Crisis in the Arts

Is the Death of the Baltimore Opera Company Just the Beginning?

As the national and local economies continue to falter, Baltimore's arts institutions are in a state of crisis. The first casualty is the Baltimore Opera Company,which announced friday that it will file for Chapter 7 liquidation, leaving Baltimore without a grand opera company for the first time in 58 years.

"It was a very painful decision after 58 years of putting on operas in the city here," Baltimore Opera Company general manager M. Kevin Wixted told Baltimoreon Friday. He said the Company could possibly have survived for a couple more months but that a long-term solution was impossible and the Board of Trustees decided to "cut the agony," and close down the Company. "It's a great loss for the city and it affects the whole cultural community."

Other institutions are also suffering, and recent developments have been troubling. Though considered healthy, the BSO, Walters, and Centerstage have seen their endowments take significant hits, and all three have implemented cost cutting measures.

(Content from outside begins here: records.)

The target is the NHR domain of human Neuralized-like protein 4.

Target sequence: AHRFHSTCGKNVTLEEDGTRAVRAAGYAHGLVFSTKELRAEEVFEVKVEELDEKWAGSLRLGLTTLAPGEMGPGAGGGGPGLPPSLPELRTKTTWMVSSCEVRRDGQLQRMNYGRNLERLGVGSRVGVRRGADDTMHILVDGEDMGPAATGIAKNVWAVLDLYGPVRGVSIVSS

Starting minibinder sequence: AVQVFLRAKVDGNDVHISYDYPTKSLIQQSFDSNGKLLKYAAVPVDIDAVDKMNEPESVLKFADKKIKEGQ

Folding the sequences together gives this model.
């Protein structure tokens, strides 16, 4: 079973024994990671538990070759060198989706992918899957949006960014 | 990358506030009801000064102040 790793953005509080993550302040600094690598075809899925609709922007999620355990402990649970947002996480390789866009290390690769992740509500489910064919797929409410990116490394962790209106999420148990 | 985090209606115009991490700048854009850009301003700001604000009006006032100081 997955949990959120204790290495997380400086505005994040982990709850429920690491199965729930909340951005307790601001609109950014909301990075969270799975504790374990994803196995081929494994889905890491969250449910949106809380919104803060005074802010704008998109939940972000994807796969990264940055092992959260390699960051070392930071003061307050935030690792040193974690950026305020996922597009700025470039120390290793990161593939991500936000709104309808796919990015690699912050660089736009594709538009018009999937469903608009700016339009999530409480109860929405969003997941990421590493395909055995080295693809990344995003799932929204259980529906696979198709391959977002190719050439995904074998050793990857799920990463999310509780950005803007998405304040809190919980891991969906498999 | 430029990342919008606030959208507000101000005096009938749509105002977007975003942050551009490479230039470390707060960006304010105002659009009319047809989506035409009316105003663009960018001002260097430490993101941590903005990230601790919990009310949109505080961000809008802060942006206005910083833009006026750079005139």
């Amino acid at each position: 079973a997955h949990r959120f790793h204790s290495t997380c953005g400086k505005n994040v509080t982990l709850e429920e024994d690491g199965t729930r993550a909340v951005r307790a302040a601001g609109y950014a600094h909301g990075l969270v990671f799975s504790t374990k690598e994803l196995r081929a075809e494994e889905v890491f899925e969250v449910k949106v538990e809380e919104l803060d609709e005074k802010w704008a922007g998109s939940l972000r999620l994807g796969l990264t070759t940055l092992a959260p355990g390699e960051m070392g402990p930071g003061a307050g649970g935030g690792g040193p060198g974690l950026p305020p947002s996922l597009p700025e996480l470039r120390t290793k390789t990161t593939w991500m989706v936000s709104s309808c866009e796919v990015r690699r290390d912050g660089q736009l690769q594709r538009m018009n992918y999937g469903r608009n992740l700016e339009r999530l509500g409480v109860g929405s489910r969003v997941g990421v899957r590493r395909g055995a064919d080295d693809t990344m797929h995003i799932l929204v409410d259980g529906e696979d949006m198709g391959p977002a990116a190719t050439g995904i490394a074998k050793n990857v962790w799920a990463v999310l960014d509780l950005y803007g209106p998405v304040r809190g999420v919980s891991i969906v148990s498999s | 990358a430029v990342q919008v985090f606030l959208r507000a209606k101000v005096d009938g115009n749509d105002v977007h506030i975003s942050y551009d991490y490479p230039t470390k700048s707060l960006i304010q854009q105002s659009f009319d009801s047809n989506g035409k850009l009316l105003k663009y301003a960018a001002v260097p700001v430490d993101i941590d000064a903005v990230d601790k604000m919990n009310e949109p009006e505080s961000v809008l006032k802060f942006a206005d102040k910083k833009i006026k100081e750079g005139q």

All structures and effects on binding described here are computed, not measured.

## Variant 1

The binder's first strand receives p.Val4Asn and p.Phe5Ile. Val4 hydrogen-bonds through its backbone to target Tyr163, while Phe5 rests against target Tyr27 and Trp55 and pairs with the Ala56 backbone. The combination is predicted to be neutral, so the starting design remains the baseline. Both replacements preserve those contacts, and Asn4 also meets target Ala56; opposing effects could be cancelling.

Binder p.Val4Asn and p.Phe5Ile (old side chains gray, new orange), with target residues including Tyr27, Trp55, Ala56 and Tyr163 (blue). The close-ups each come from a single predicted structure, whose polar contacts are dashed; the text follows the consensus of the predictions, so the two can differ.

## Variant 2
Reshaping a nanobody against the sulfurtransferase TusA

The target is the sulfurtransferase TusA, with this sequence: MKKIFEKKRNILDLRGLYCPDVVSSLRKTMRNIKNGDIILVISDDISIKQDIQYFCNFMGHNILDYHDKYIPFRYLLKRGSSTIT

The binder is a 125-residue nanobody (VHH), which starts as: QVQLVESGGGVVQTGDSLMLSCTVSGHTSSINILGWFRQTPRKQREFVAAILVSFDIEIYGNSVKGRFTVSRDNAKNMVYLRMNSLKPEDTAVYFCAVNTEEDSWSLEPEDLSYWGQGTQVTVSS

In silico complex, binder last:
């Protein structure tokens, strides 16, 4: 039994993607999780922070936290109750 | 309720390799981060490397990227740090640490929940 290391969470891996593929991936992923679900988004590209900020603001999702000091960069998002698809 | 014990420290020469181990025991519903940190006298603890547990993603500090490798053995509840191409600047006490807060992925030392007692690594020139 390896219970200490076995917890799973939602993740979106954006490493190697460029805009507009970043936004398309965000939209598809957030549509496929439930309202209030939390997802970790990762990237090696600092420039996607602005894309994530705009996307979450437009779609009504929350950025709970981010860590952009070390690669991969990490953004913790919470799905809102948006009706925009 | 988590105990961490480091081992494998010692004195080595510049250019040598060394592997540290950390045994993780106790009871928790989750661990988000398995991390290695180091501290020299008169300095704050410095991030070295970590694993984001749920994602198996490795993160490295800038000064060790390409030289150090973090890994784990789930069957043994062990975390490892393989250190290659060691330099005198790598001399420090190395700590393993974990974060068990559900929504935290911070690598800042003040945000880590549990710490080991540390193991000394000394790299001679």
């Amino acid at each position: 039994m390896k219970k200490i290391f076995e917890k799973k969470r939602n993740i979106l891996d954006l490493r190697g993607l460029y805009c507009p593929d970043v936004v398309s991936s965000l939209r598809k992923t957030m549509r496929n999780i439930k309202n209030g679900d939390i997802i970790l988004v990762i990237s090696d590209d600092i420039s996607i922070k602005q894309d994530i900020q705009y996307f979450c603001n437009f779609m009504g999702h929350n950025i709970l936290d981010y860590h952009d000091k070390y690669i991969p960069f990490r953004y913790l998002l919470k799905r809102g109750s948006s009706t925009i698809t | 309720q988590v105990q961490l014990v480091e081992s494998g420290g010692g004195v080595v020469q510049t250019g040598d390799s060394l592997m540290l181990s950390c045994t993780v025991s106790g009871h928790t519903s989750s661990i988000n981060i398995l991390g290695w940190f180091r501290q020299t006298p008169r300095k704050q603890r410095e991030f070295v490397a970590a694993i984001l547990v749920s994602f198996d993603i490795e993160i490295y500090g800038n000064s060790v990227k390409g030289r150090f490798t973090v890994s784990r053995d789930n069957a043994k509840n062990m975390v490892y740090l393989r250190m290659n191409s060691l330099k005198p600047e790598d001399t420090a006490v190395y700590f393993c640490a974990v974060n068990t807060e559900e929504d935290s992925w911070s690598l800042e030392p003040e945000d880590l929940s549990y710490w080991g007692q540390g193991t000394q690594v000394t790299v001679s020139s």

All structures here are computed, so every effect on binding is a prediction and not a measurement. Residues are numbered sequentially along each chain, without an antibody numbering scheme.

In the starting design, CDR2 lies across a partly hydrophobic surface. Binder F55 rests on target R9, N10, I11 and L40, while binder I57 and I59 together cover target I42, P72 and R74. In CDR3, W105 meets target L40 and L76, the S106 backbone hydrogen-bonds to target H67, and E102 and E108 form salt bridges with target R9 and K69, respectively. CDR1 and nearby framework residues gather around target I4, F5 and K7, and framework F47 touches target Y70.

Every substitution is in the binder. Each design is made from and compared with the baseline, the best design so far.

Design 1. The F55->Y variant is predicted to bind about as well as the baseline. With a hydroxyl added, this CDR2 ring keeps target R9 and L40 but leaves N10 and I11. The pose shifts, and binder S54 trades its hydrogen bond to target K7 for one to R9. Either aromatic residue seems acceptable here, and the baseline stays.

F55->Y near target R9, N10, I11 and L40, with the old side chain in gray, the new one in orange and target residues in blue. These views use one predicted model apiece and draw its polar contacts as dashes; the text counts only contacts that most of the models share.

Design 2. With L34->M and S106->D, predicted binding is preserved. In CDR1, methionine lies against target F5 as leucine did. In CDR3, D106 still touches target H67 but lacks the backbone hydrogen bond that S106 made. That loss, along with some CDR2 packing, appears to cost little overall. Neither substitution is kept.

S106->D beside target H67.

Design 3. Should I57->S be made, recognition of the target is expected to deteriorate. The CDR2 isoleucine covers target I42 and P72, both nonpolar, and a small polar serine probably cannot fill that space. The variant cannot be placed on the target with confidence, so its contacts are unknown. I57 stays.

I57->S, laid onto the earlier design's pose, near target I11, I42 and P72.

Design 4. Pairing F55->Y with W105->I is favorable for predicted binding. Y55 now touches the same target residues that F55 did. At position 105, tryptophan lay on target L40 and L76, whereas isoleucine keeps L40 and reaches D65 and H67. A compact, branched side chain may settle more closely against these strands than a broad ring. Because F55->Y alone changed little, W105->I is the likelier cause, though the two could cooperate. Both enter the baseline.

The Symphony and the Walters trimmed office staff and retooled some programming with an eye towards savings, and Centerstage has undertaken similar measures. Its production of Tony Kushner's Caroline, or Change was reportedly mounted without understudies to save cash, and some administrative staff, including Managing Director Debbie Chinn, worked without pay last month. Walters Director Gary Vikan also didn't draw a paycheck in February.

Smaller arts organizations are on the bubble. The future of Theatre Project remains up in the air. Baltimore Chamber Orchestra sent out a fundraising email in January, before canceling the final two shows of its season.

"It's very rough," says Doug Mann, CFO for Maryland Institute College of Art and executive director of Maryland Citizens for the Arts, the state's largest arts advocacy group. "Arts institutions are being hit by the recession in many ways: Tickets sales are down, contributions from individuals are down, contributions from corporations are down, foundations giving is down, those lucky enough to have endowments have been hit hard by the stock market—they're down 30 to 40 percent." 

It figures to get worse for such groups. Indeed, a recent Gallup Poll reported that almost 70 percent of Americans are cutting back on entertainment spending. That results in fewer patrons for concert venues, theaters productions, museums, and galleries. Coupled with less corporate funding from the likes of Constellation and Legg Mason, it means the effects of the recession are spreading across all sectors of the local arts scene, and organizations are struggling to meet new challenges to stay afloat.

Compounding matters, Governor Martin O'Malley recently proposed a bill to reduce state funding for the arts by 36 percent for 2010, from $16 million to $10 million, a move that critics say could put more arts institutions out of business.  

"It will just be devastating," says Mann, whose group, Citizens for the Arts, has been actively lobbying state legislators to vote down the cuts. "This is the one last revenue source that's always been somewhat of a safety valve for these organizations. Some kind of small, modest reductions in line with what other agencies got wouldn't be unreasonable, but 36 percent is so draconian, it's hard to really hard to understand."

Theresa Colvin, executive director of the Maryland State Arts Council, which administers the state arts budget says arts institutions should be happy to get even meager budget allocations given the holes in the state budget. "I think we should recognize that there's still $10 million in the governor's budget despite the fact that there's a hole in the 09 budget," she says. "Everyone's suffering. There are no easy decisions left."

Funding cuts are forcing the Baltimore Office of Promotion & the Arts (BOPA) to scale back this year's Artscape. The festival's budget has been cut 25 percent, from $1 million to $750,000. Although the festival's imprint will remain the same, BOPA Executive Director Bill Gilmore says there will be fewer national musical acts on the bill. In fact, the Saturn Stage—which was sponsored by the troubled carmaker—will likely be a victim of the cuts. In recent years, that stage has hosted the likes of Joan Jett and Rusted Root. Otherwise, there will be few noticeable changes, says Gilmore.

Leaders of Baltimore's arts community have taken to playing the grim game of guessing which local institution will be the next to face severe trouble. "I'm especially worried about the Symphony," says MICA president Fred Lazarus. "They've done a great job in the last couple of years of coming out of a real difficult period, but how fast they dip back into real troubles again is really scary."

As for Opera, Wixted doubts Baltimore will ever get back what it lost in the Baltimore Opera Company. "There are a lot of little opera companies in the city which are doing work which is very nice," he says. "Whether that's going to satisfy the opera appetite I don't know."

This piece was a web-exclusive article that did not appear in print.